Collection entries
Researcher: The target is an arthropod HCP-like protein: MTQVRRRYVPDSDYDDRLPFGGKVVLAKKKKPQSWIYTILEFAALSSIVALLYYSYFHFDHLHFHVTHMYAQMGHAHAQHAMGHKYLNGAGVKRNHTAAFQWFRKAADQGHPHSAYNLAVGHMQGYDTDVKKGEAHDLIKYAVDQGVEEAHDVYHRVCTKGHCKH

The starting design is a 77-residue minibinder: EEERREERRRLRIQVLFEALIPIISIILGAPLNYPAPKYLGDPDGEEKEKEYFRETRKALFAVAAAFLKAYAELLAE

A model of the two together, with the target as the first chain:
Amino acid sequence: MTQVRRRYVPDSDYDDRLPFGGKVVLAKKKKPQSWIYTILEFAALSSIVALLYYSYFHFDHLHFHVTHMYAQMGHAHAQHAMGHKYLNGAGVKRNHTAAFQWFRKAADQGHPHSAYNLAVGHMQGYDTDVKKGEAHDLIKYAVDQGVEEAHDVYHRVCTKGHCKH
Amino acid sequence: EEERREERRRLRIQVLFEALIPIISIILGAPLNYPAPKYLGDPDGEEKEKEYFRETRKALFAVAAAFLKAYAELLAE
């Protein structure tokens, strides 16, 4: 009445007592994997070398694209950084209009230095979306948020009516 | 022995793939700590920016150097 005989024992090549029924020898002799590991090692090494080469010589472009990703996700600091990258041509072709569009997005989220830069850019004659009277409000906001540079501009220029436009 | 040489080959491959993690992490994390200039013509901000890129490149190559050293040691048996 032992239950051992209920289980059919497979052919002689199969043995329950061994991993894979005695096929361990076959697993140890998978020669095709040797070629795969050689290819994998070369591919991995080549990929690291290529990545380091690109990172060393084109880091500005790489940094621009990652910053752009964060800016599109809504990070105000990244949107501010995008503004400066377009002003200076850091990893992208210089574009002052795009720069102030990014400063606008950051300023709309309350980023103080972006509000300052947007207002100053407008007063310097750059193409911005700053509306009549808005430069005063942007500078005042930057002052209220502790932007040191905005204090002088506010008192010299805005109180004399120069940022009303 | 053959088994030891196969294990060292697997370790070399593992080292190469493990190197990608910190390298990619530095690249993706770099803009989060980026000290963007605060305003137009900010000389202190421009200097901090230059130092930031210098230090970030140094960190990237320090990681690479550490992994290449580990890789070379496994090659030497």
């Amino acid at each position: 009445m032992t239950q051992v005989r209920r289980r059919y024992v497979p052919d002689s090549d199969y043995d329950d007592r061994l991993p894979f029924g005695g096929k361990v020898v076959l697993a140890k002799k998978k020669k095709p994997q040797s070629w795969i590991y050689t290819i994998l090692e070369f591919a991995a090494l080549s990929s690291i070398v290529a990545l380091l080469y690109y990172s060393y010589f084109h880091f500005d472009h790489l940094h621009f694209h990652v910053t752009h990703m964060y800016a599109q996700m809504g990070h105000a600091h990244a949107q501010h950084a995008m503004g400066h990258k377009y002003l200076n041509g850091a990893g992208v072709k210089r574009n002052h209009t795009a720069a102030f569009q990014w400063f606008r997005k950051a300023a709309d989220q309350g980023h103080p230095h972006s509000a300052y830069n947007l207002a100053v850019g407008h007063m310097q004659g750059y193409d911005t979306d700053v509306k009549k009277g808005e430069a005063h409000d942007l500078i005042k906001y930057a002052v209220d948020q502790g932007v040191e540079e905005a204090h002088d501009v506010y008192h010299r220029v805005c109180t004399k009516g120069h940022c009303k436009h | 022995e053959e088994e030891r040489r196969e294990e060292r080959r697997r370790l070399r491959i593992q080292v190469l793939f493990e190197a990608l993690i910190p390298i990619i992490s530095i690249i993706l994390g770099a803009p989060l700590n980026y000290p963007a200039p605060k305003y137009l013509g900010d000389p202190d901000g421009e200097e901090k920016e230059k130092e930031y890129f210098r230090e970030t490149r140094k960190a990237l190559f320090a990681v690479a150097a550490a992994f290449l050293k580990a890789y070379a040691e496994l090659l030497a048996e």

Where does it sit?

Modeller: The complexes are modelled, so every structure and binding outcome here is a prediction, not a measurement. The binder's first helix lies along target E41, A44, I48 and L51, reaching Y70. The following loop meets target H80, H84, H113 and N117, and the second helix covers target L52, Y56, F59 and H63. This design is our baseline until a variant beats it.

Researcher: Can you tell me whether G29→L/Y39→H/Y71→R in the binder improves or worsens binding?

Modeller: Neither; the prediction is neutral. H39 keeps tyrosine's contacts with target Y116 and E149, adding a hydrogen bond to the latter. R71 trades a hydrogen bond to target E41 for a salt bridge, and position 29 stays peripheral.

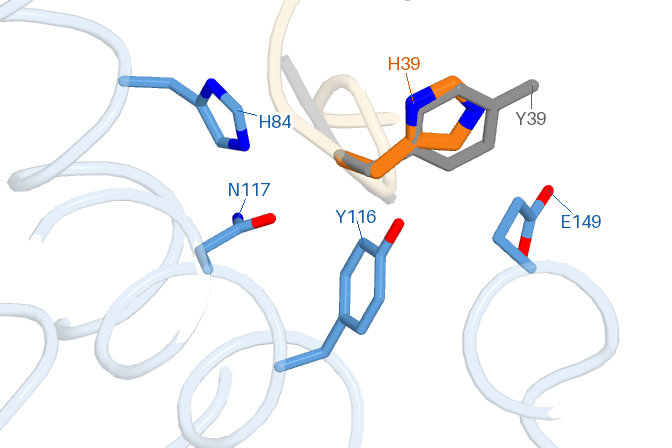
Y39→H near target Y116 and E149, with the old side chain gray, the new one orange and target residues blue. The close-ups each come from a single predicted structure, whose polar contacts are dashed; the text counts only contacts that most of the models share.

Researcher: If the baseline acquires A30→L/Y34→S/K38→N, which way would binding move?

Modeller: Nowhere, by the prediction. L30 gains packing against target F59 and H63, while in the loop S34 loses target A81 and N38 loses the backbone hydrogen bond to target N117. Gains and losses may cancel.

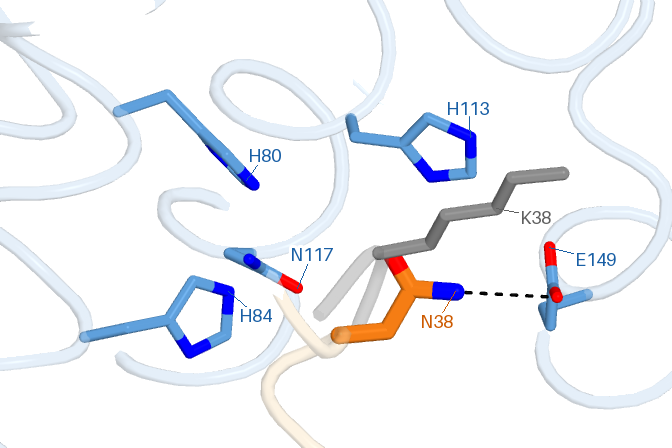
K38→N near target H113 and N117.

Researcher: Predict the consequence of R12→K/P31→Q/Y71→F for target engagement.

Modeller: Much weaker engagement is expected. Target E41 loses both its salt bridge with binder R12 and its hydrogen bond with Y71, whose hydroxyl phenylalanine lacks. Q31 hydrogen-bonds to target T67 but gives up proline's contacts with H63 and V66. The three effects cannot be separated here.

→ **Description of the task**
Pictures stay out, and every line of the records is transcribed exactly.

→ **Task result**
Researcher: The target is an arthropod HCP-like protein: MTQVRRRYVPDSDYDDRLPFGGKVVLAKKKKPQSWIYTILEFAALSSIVALLYYSYFHFDHLHFHVTHMYAQMGHAHAQHAMGHKYLNGAGVKRNHTAAFQWFRKAADQGHPHSAYNLAVGHMQGYDTDVKKGEAHDLIKYAVDQGVEEAHDVYHRVCTKGHCKH

The starting design is a 77-residue minibinder: EEERREERRRLRIQVLFEALIPIISIILGAPLNYPAPKYLGDPDGEEKEKEYFRETRKALFAVAAAFLKAYAELLAE

A model of the two together, with the target as the first chain:
Amino acid sequence: MTQVRRRYVPDSDYDDRLPFGGKVVLAKKKKPQSWIYTILEFAALSSIVALLYYSYFHFDHLHFHVTHMYAQMGHAHAQHAMGHKYLNGAGVKRNHTAAFQWFRKAADQGHPHSAYNLAVGHMQGYDTDVKKGEAHDLIKYAVDQGVEEAHDVYHRVCTKGHCKH
Amino acid sequence: EEERREERRRLRIQVLFEALIPIISIILGAPLNYPAPKYLGDPDGEEKEKEYFRETRKALFAVAAAFLKAYAELLAE
């Protein structure tokens, strides 16, 4: 009445007592994997070398694209950084209009230095979306948020009516 | 022995793939700590920016150097 005989024992090549029924020898002799590991090692090494080469010589472009990703996700600091990258041509072709569009997005989220830069850019004659009277409000906001540079501009220029436009 | 040489080959491959993690992490994390200039013509901000890129490149190559050293040691048996 032992239950051992209920289980059919497979052919002689199969043995329950061994991993894979005695096929361990076959697993140890998978020669095709040797070629795969050689290819994998070369591919991995080549990929690291290529990545380091690109990172060393084109880091500005790489940094621009990652910053752009964060800016599109809504990070105000990244949107501010995008503004400066377009002003200076850091990893992208210089574009002052795009720069102030990014400063606008950051300023709309309350980023103080972006509000300052947007207002100053407008007063310097750059193409911005700053509306009549808005430069005063942007500078005042930057002052209220502790932007040191905005204090002088506010008192010299805005109180004399120069940022009303 | 053959088994030891196969294990060292697997370790070399593992080292190469493990190197990608910190390298990619530095690249993706770099803009989060980026000290963007605060305003137009900010000389202190421009200097901090230059130092930031210098230090970030140094960190990237320090990681690479550490992994290449580990890789070379496994090659030497």
């Amino acid at each position: 009445m032992t239950q051992v005989r209920r289980r059919y024992v497979p052919d002689s090549d199969y043995d329950d007592r061994l991993p894979f029924g005695g096929k361990v020898v076959l697993a140890k002799k998978k020669k095709p994997q040797s070629w795969i590991y050689t290819i994998l090692e070369f591919a991995a090494l080549s990929s690291i070398v290529a990545l380091l080469y690109y990172s060393y010589f084109h880091f500005d472009h790489l940094h621009f694209h990652v910053t752009h990703m964060y800016a599109q996700m809504g990070h105000a600091h990244a949107q501010h950084a995008m503004g400066h990258k377009y002003l200076n041509g850091a990893g992208v072709k210089r574009n002052h209009t795009a720069a102030f569009q990014w400063f606008r997005k950051a300023a709309d989220q309350g980023h103080p230095h972006s509000a300052y830069n947007l207002a100053v850019g407008h007063m310097q004659g750059y193409d911005t979306d700053v509306k009549k009277g808005e430069a005063h409000d942007l500078i005042k906001y930057a002052v209220d948020q502790g932007v040191e540079e905005a204090h002088d501009v506010y008192h010299r220029v805005c109180t004399k009516g120069h940022c009303k436009h | 022995e053959e088994e030891r040489r196969e294990e060292r080959r697997r370790l070399r491959i593992q080292v190469l793939f493990e190197a990608l993690i910190p390298i990619i992490s530095i690249i993706l994390g770099a803009p989060l700590n980026y000290p963007a200039p605060k305003y137009l013509g900010d000389p202190d901000g421009e200097e901090k920016e230059k130092e930031y890129f210098r230090e970030t490149r140094k960190a990237l190559f320090a990681v690479a150097a550490a992994f290449l050293k580990a890789y070379a040691e496994l090659l030497a048996e």

Where does it sit?

Modeller: The complexes are modelled, so every structure and binding outcome here is a prediction, not a measurement. The binder's first helix lies along target E41, A44, I48 and L51, reaching Y70. The following loop meets target H80, H84, H113 and N117, and the second helix covers target L52, Y56, F59 and H63. This design is our baseline until a variant beats it.

Researcher: Can you tell me whether G29→L/Y39→H/Y71→R in the binder improves or worsens binding?

Modeller: Neither; the prediction is neutral. H39 keeps tyrosine's contacts with target Y116 and E149, adding a hydrogen bond to the latter. R71 trades a hydrogen bond to target E41 for a salt bridge, and position 29 stays peripheral.

Y39→H near target Y116 and E149, with the old side chain gray, the new one orange and target residues blue. The close-ups each come from a single predicted structure, whose polar contacts are dashed; the text counts only contacts that most of the models share.

Researcher: If the baseline acquires A30→L/Y34→S/K38→N, which way would binding move?

Modeller: Nowhere, by the prediction. L30 gains packing against target F59 and H63, while in the loop S34 loses target A81 and N38 loses the backbone hydrogen bond to target N117. Gains and losses may cancel.

K38→N near target H113 and N117.

Researcher: Predict the consequence of R12→K/P31→Q/Y71→F for target engagement.

Modeller: Much weaker engagement is expected. Target E41 loses both its salt bridge with binder R12 and its hydrogen bond with Y71, whose hydroxyl phenylalanine lacks. Q31 hydrogen-bonds to target T67 but gives up proline's contacts with H63 and V66. The three effects cannot be separated here.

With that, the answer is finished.